There have been a number of recent items on the opinion pages regarding the important and timely topic of health care, in particular, the issue of a single-payer system. Both Dr. John Bennett (Aug. 22) and Joel Margolis (Aug. 21) are critical of this potential solution for the problems that plague our nation’s medical system. Mr. Margolis implies that the nation can’t afford a Medicare-like system that would cover all Americans, yet the facts would argue otherwise. If one were to add up all the public monies currently spent on health care in the U.S. and applied it across our entire population, on a per capita basis, we already spend more than many industrialized countries do to cover all their citizens.

Dr. Bennett cites the shortfalls of the current Medicare system, but a “Medicare-for-all” product would look very different from the Medicare that we have been dealing with for four decades. A single-payer system based on Medicare would utilize its financial and administrative infrastructure to provide benefits that are better suited to a wider spectrum of patients and reward preventive care and chronic disease management. He closes by concluding that not-for-profit health insurers are the most qualified entities to tackle our broken health care system by virtue of their “proven track record of keeping costs down and managing the delivery of medical services.”

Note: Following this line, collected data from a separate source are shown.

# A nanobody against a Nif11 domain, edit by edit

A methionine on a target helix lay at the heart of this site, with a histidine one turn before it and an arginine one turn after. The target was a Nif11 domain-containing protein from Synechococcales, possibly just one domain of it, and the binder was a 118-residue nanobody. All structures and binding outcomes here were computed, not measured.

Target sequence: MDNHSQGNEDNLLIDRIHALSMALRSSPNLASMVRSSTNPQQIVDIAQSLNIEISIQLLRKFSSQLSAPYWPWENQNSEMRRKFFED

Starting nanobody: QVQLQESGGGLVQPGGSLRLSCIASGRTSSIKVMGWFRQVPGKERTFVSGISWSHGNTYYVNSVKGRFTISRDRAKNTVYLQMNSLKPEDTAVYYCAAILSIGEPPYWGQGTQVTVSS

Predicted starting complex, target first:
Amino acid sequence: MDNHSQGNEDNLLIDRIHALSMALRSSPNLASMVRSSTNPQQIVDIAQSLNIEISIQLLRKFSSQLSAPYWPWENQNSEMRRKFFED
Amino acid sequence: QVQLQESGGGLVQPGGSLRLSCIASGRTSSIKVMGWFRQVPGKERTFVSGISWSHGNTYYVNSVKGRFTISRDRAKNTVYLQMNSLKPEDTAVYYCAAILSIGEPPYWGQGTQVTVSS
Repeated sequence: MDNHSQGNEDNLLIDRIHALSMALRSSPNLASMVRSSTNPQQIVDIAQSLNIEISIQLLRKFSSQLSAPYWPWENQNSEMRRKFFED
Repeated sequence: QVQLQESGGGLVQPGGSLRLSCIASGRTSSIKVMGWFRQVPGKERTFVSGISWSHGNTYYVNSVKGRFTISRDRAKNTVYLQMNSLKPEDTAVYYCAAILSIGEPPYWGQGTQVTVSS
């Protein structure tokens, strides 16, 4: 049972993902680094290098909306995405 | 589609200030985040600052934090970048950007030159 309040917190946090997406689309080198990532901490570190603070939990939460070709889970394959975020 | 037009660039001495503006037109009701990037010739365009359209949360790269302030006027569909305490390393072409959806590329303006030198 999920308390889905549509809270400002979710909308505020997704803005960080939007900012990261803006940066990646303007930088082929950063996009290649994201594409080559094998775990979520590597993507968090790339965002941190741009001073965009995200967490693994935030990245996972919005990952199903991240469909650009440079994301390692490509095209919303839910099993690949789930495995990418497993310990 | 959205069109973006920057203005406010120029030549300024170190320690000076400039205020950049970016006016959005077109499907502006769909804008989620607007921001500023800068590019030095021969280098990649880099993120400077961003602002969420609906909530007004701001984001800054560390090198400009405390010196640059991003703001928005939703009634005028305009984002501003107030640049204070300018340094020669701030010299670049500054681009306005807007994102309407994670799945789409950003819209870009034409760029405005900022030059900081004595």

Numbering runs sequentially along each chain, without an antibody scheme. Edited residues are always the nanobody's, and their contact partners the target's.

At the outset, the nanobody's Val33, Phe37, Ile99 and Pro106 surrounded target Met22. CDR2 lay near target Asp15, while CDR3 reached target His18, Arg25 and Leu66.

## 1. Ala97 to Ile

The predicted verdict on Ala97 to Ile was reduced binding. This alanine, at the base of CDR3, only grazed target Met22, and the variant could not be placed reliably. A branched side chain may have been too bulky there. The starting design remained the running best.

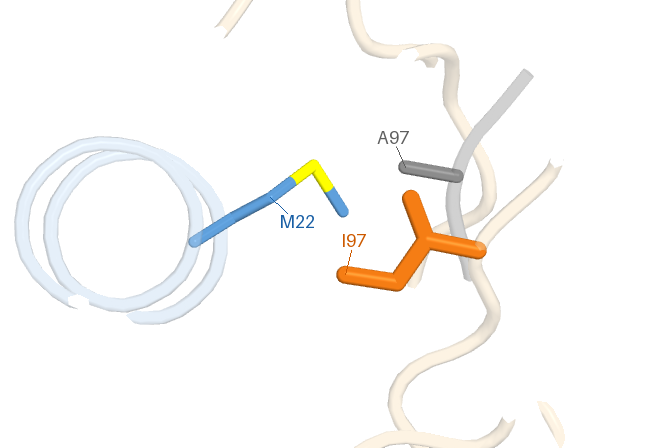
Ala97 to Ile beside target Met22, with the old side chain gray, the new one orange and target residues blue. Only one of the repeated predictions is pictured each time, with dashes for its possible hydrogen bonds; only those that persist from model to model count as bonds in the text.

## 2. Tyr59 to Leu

Given the fact that the U.S. spends nearly twice as much per capita on health care as any other industrialized nation and ranks well below those nations in the overall quality of care delivered, I am wondering what record he is referring to. The “proven track record” of our current system is the best argument for a major overhaul.

A number of medical professional societies, have called for health care reforms to provide universal coverage including the possibility of a single-payer system. An article published in the Annals of Internal Medicine showed that the majority of polled physicians (59 percent) supported the notion of a single-payer system. Given that 15 percent of our population lacks health insurance, and our overall expenditures on health care is in excess of $2.1 trillion, a single-payer system is no longer a fringe idea to be thought of as a dream. It’s instead a realistic solution to a health care system that rewards excessive care and administrative infrastructure while ignoring the real needs of its patients and providers.


Alwin Steinmann is a doctor. He lives in Slingerlands.